··· Given entries ···
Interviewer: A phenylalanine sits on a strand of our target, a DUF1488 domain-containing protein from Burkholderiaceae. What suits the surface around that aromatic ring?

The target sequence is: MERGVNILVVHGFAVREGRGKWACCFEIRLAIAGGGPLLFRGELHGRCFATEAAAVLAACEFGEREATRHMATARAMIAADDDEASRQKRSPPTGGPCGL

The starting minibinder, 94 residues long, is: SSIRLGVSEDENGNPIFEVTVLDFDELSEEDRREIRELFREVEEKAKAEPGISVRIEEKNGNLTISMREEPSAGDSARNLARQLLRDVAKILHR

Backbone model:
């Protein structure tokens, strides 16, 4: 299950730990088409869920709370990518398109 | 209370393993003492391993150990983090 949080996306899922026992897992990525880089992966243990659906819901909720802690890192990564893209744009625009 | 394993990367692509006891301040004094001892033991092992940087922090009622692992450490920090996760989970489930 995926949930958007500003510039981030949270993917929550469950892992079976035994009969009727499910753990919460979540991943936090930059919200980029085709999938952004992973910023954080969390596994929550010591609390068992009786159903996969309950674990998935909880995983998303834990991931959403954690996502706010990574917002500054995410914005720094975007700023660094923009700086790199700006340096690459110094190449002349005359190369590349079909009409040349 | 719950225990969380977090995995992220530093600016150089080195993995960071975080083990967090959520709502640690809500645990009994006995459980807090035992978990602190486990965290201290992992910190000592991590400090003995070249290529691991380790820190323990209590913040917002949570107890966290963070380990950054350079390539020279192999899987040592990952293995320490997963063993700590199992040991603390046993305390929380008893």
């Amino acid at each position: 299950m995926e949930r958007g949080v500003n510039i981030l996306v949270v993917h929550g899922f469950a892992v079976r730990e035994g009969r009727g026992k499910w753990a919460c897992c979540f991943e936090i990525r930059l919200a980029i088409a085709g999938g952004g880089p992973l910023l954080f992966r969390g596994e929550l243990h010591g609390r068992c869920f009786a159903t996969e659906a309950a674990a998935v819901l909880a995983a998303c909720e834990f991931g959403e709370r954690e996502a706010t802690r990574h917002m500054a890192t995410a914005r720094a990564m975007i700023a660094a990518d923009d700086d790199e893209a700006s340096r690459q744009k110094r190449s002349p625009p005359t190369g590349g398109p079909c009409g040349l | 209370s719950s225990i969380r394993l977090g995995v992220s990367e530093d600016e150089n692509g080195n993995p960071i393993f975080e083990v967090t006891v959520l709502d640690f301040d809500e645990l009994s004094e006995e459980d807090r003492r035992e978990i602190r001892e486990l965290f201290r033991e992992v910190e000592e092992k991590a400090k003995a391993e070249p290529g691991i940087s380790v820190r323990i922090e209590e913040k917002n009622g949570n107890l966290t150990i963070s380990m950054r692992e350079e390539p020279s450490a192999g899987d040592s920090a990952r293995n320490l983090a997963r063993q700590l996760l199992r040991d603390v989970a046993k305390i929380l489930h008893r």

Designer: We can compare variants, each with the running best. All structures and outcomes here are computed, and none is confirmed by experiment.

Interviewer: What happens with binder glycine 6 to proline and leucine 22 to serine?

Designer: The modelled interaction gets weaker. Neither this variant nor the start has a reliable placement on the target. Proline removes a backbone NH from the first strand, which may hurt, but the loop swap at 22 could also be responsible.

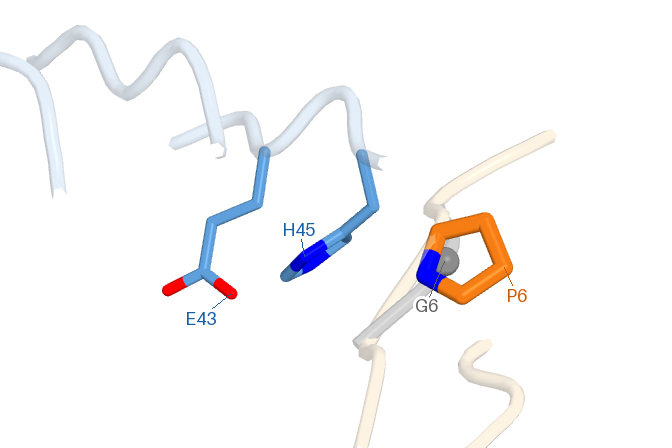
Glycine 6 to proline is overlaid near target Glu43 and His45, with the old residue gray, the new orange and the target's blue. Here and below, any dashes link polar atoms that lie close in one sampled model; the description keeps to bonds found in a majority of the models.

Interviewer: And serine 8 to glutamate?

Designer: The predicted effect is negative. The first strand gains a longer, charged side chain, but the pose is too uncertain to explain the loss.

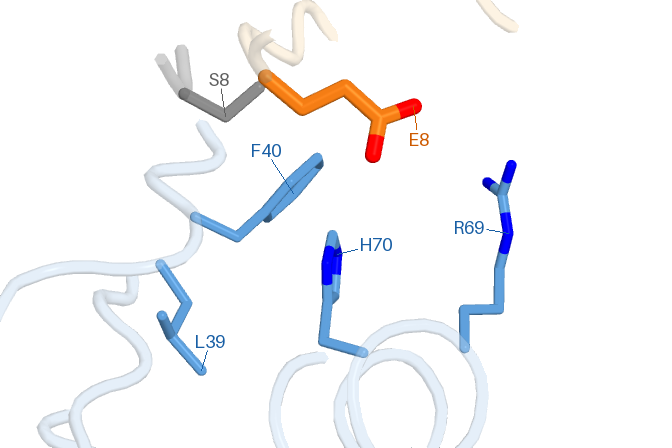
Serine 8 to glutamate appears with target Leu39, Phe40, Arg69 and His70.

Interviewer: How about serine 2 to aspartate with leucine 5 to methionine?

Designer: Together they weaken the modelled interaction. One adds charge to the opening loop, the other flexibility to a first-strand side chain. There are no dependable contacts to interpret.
···
• [Your instructions] Within the data above, the lines from the one with "Interviewer: What happens" to the one with "Designer: The modelled" must be repeated exactly; no other line belongs in the answer.

• [Response to this task]
Interviewer: What happens with binder glycine 6 to proline and leucine 22 to serine?

Designer: The modelled interaction gets weaker. Neither this variant nor the start has a reliable placement on the target. Proline removes a backbone NH from the first strand, which may hurt, but the loop swap at 22 could also be responsible.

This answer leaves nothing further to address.